The annual Conservative Political Action Conference, held in mid-March, is four days of shrill, angry, conservative rants. Christopher Preble was this year’s exception.
As senior defense analyst at the libertarian Cato Institute, Preble is a persistent critic of defense spending that consistently amounts to almost 5 percent of GDP.
On the day the president releases a budget that includes cuts to Social Security, which is not driving the deficit, Preble’s comments are a reminder of where the money is:
Americans want a strong military. The good news is they the finest military in the world, bar none. Sometimes spending too much money on a good thing can be a problem. And conservatives understand that. Leading opponents of spending cuts are also fans of big open-ended nation-building missions.

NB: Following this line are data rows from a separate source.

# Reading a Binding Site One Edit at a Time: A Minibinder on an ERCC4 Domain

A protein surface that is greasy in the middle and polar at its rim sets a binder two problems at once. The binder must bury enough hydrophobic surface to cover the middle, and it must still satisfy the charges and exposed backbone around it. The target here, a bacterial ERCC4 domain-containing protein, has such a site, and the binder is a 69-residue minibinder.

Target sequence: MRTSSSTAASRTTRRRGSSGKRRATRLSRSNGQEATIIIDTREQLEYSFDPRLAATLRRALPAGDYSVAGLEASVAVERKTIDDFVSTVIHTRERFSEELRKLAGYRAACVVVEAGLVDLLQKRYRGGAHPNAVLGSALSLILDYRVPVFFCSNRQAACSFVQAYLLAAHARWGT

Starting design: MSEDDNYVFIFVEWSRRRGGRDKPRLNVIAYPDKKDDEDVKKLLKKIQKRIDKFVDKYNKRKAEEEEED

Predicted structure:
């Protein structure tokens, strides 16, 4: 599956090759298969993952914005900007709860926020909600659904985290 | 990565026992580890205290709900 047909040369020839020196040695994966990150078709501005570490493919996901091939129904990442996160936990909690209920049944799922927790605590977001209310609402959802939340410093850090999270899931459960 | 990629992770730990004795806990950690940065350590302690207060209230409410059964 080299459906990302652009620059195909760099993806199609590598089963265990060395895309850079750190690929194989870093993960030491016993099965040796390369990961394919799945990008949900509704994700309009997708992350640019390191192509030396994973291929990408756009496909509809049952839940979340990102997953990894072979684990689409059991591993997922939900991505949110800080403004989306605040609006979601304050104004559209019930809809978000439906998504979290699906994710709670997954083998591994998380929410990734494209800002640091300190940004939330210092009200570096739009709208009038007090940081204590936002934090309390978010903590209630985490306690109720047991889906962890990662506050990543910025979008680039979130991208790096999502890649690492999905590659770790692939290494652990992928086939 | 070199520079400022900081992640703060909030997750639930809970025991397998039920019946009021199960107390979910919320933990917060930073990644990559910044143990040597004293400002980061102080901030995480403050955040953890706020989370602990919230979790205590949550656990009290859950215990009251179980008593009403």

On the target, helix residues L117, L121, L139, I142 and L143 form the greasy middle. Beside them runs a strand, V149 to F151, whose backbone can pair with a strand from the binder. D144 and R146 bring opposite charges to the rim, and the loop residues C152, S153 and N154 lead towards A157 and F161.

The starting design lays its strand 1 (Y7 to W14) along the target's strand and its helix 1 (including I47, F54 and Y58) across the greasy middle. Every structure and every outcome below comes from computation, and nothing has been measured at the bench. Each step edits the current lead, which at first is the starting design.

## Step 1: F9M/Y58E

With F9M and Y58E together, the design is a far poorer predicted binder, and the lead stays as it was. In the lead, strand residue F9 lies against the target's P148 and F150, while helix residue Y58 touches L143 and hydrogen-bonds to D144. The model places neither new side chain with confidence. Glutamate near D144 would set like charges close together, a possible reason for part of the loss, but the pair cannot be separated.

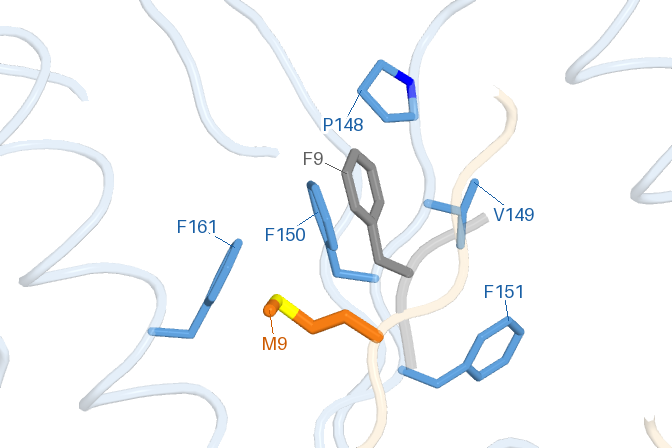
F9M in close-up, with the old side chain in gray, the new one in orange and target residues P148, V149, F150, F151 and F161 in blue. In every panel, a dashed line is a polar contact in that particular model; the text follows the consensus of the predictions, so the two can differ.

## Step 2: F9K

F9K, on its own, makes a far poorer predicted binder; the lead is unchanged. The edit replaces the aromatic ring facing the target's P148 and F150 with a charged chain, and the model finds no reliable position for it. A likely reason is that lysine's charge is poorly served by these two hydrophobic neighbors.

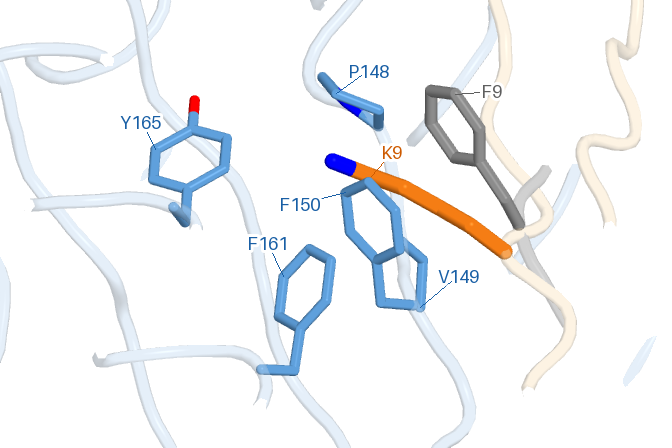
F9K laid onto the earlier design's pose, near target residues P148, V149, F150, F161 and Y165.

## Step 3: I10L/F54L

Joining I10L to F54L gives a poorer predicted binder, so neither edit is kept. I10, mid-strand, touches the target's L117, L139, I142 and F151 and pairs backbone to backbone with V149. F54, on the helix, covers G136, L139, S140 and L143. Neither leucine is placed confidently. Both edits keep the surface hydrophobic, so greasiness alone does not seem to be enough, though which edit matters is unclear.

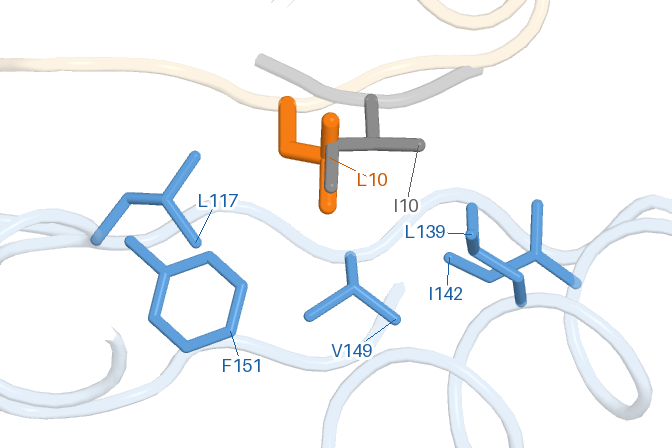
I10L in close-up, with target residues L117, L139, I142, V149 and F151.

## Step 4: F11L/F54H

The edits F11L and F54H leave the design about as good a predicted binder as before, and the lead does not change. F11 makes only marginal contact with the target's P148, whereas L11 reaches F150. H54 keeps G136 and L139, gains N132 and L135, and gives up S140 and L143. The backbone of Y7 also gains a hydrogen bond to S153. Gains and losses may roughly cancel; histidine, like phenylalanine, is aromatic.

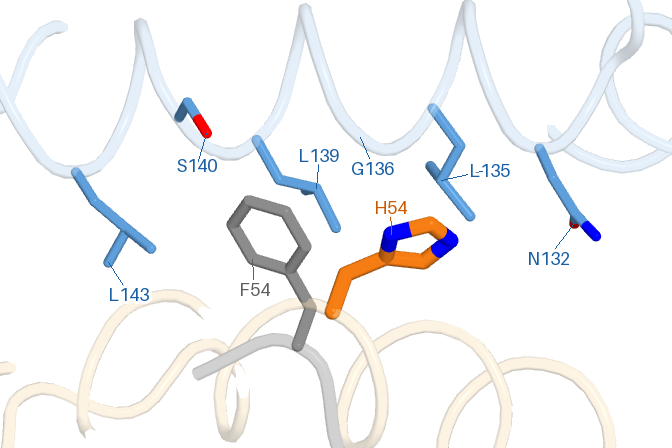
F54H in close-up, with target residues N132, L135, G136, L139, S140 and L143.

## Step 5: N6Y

Most Americans are determined to avoid these kinds of missions. As conservatives, we should be especially wary of these situations. We are incapable of feeding the hungry and housing the homeless in this country, we can’t possibly do that 8,000 miles away.
U.S. troops should not be the first responder for every 911 call that comes down. It’s most important that other nations take responsibility for their own defense. This is also a conservative value: self reliance and responsibility.
First some context.
Total military spending, real and inflation-adjusted, remains high by historic standards.
Indeed, from 2011 to 2012, total national-security spending increased by $11 billion. And even under sequestration — the scary sequester — average spending on the base Pentagon budget during the next decade will be $542 billion. That is more than we spent on average during the Cold War.
Spending is not the best measure of military effectiveness. Conservatives should know that. Some still do. “Spending is not caring” explained Americans for Tax Reform’s Grover Norquist in a recent interview with the American Conservative. “Spending is what politicians do instead of caring.”
It’s hardly surprising that leaders of defense contractors, the businesses who profit from taxpayer money, want more of it. I understand that. But it doesn’t explain to me why conservatives should be so eager to oblige them.
Conservatives believe the key to turning around the American economy is to free up money for the private sector. Cut taxes, trim the size of government.
So it simply doesn’t make sense that conservatives who wisely oppose most forms of federal spending favor the military kind.
Some conservatives counter that defense is a core function of government, and therefore should not be treated on equal footing with federal spending on education, agriculture, or Obamacare.
This is true. I concede that. The Constitution clearly stipulates a federal role for defense. But our founding document contains no mentions of common learning standards for grade schoolers, a guaranteed price for a bushel of wheat for farmers, agriculture subsidizes, or motorized wheelchairs for senior citizens.
But neither is there anything in the document that says that the United States is responsible for defending countries that can’t defend themselves.
Conservatives who rail against the culture of dependency in this country should appreciate that the United States has created an entire class of dependent countries around the world. And these governments, who should have been attending to their own defense, instead invest in their own welfare state.
The cost of defending (our own) country, the core U.S. national security, could be smaller and less expensive.
After Preble concluded his remarks last month, a member of Oklahoma Senator Jim Inhofe’s staff challenged his belief in “American Exceptionalism.”
Cato, as it turns out, is the only conservative organization supporting the Obama budget.
Lou Dubose is the editor of The Washington Spectator.